> TASK STATEMENT: Return each of the entries below precisely, with no pictures in the result.

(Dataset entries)
● ● ● ● ● ● ●

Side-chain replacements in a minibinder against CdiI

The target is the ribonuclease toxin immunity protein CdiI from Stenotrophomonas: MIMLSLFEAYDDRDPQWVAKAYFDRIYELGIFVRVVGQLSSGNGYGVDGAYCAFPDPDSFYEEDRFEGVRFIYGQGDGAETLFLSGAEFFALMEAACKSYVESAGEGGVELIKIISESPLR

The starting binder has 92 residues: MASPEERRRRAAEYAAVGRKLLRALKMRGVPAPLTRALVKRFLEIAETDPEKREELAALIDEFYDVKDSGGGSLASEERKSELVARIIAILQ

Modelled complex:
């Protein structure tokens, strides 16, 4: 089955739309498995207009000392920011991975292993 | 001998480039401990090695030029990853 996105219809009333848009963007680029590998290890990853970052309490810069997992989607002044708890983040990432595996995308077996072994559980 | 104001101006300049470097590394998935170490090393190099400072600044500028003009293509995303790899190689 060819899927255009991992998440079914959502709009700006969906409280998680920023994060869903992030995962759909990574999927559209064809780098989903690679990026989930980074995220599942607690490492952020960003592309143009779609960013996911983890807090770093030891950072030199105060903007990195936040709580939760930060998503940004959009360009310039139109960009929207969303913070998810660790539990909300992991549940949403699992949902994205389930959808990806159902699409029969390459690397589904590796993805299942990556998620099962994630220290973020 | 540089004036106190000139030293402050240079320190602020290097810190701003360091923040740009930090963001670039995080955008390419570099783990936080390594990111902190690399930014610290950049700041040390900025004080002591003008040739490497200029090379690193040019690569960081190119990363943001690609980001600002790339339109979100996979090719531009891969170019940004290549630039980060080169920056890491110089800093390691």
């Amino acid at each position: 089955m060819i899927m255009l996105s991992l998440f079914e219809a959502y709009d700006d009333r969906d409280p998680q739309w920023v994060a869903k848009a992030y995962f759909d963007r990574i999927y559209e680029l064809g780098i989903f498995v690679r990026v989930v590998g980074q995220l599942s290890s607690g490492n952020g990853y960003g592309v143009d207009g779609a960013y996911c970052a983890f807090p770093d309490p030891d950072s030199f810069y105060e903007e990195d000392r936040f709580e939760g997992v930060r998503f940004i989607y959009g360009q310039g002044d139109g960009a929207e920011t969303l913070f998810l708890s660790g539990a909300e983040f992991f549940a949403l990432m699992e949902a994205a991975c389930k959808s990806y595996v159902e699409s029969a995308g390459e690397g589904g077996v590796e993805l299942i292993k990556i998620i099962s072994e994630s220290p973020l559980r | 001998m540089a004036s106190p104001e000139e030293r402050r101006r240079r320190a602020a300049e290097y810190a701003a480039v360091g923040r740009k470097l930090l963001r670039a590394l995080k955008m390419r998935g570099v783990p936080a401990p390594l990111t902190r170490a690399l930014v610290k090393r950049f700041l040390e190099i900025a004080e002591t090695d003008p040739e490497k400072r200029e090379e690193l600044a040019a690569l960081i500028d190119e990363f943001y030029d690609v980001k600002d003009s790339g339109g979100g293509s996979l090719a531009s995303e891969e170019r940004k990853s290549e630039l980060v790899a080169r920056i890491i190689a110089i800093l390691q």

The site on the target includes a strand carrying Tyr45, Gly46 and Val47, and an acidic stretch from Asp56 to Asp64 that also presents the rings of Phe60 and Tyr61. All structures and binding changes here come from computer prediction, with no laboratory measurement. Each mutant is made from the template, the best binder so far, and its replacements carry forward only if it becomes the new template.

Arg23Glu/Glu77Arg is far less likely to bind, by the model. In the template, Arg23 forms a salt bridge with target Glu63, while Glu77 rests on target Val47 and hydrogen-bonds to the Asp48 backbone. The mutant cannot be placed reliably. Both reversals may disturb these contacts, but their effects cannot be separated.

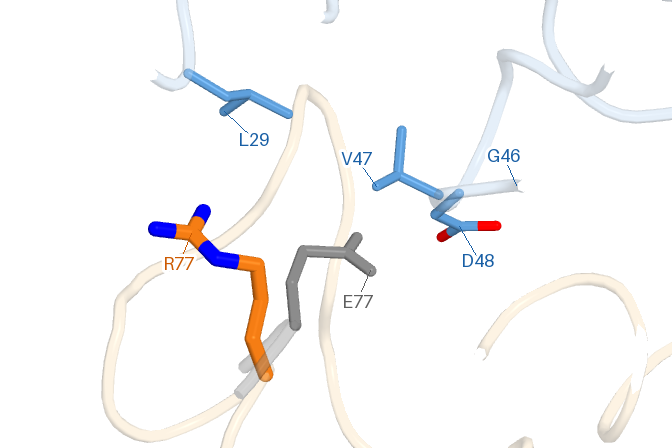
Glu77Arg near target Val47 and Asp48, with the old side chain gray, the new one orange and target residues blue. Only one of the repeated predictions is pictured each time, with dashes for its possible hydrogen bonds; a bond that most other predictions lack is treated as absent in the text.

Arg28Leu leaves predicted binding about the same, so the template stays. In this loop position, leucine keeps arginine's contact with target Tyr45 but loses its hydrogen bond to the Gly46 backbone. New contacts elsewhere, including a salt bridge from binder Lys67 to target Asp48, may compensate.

● ● ● ● ● ● ●

> RESULT FOR THIS TASK:
Side-chain replacements in a minibinder against CdiI

The target is the ribonuclease toxin immunity protein CdiI from Stenotrophomonas: MIMLSLFEAYDDRDPQWVAKAYFDRIYELGIFVRVVGQLSSGNGYGVDGAYCAFPDPDSFYEEDRFEGVRFIYGQGDGAETLFLSGAEFFALMEAACKSYVESAGEGGVELIKIISESPLR

The starting binder has 92 residues: MASPEERRRRAAEYAAVGRKLLRALKMRGVPAPLTRALVKRFLEIAETDPEKREELAALIDEFYDVKDSGGGSLASEERKSELVARIIAILQ

Modelled complex:
């Protein structure tokens, strides 16, 4: 089955739309498995207009000392920011991975292993 | 001998480039401990090695030029990853 996105219809009333848009963007680029590998290890990853970052309490810069997992989607002044708890983040990432595996995308077996072994559980 | 104001101006300049470097590394998935170490090393190099400072600044500028003009293509995303790899190689 060819899927255009991992998440079914959502709009700006969906409280998680920023994060869903992030995962759909990574999927559209064809780098989903690679990026989930980074995220599942607690490492952020960003592309143009779609960013996911983890807090770093030891950072030199105060903007990195936040709580939760930060998503940004959009360009310039139109960009929207969303913070998810660790539990909300992991549940949403699992949902994205389930959808990806159902699409029969390459690397589904590796993805299942990556998620099962994630220290973020 | 540089004036106190000139030293402050240079320190602020290097810190701003360091923040740009930090963001670039995080955008390419570099783990936080390594990111902190690399930014610290950049700041040390900025004080002591003008040739490497200029090379690193040019690569960081190119990363943001690609980001600002790339339109979100996979090719531009891969170019940004290549630039980060080169920056890491110089800093390691």
């Amino acid at each position: 089955m060819i899927m255009l996105s991992l998440f079914e219809a959502y709009d700006d009333r969906d409280p998680q739309w920023v994060a869903k848009a992030y995962f759909d963007r990574i999927y559209e680029l064809g780098i989903f498995v690679r990026v989930v590998g980074q995220l599942s290890s607690g490492n952020g990853y960003g592309v143009d207009g779609a960013y996911c970052a983890f807090p770093d309490p030891d950072s030199f810069y105060e903007e990195d000392r936040f709580e939760g997992v930060r998503f940004i989607y959009g360009q310039g002044d139109g960009a929207e920011t969303l913070f998810l708890s660790g539990a909300e983040f992991f549940a949403l990432m699992e949902a994205a991975c389930k959808s990806y595996v159902e699409s029969a995308g390459e690397g589904g077996v590796e993805l299942i292993k990556i998620i099962s072994e994630s220290p973020l559980r | 001998m540089a004036s106190p104001e000139e030293r402050r101006r240079r320190a602020a300049e290097y810190a701003a480039v360091g923040r740009k470097l930090l963001r670039a590394l995080k955008m390419r998935g570099v783990p936080a401990p390594l990111t902190r170490a690399l930014v610290k090393r950049f700041l040390e190099i900025a004080e002591t090695d003008p040739e490497k400072r200029e090379e690193l600044a040019a690569l960081i500028d190119e990363f943001y030029d690609v980001k600002d003009s790339g339109g979100g293509s996979l090719a531009s995303e891969e170019r940004k990853s290549e630039l980060v790899a080169r920056i890491i190689a110089i800093l390691q």

The site on the target includes a strand carrying Tyr45, Gly46 and Val47, and an acidic stretch from Asp56 to Asp64 that also presents the rings of Phe60 and Tyr61. All structures and binding changes here come from computer prediction, with no laboratory measurement. Each mutant is made from the template, the best binder so far, and its replacements carry forward only if it becomes the new template.

Arg23Glu/Glu77Arg is far less likely to bind, by the model. In the template, Arg23 forms a salt bridge with target Glu63, while Glu77 rests on target Val47 and hydrogen-bonds to the Asp48 backbone. The mutant cannot be placed reliably. Both reversals may disturb these contacts, but their effects cannot be separated.

Glu77Arg near target Val47 and Asp48, with the old side chain gray, the new one orange and target residues blue. Only one of the repeated predictions is pictured each time, with dashes for its possible hydrogen bonds; a bond that most other predictions lack is treated as absent in the text.

Arg28Leu leaves predicted binding about the same, so the template stays. In this loop position, leucine keeps arginine's contact with target Tyr45 but loses its hydrogen bond to the Gly46 backbone. New contacts elsewhere, including a salt bridge from binder Lys67 to target Asp48, may compensate.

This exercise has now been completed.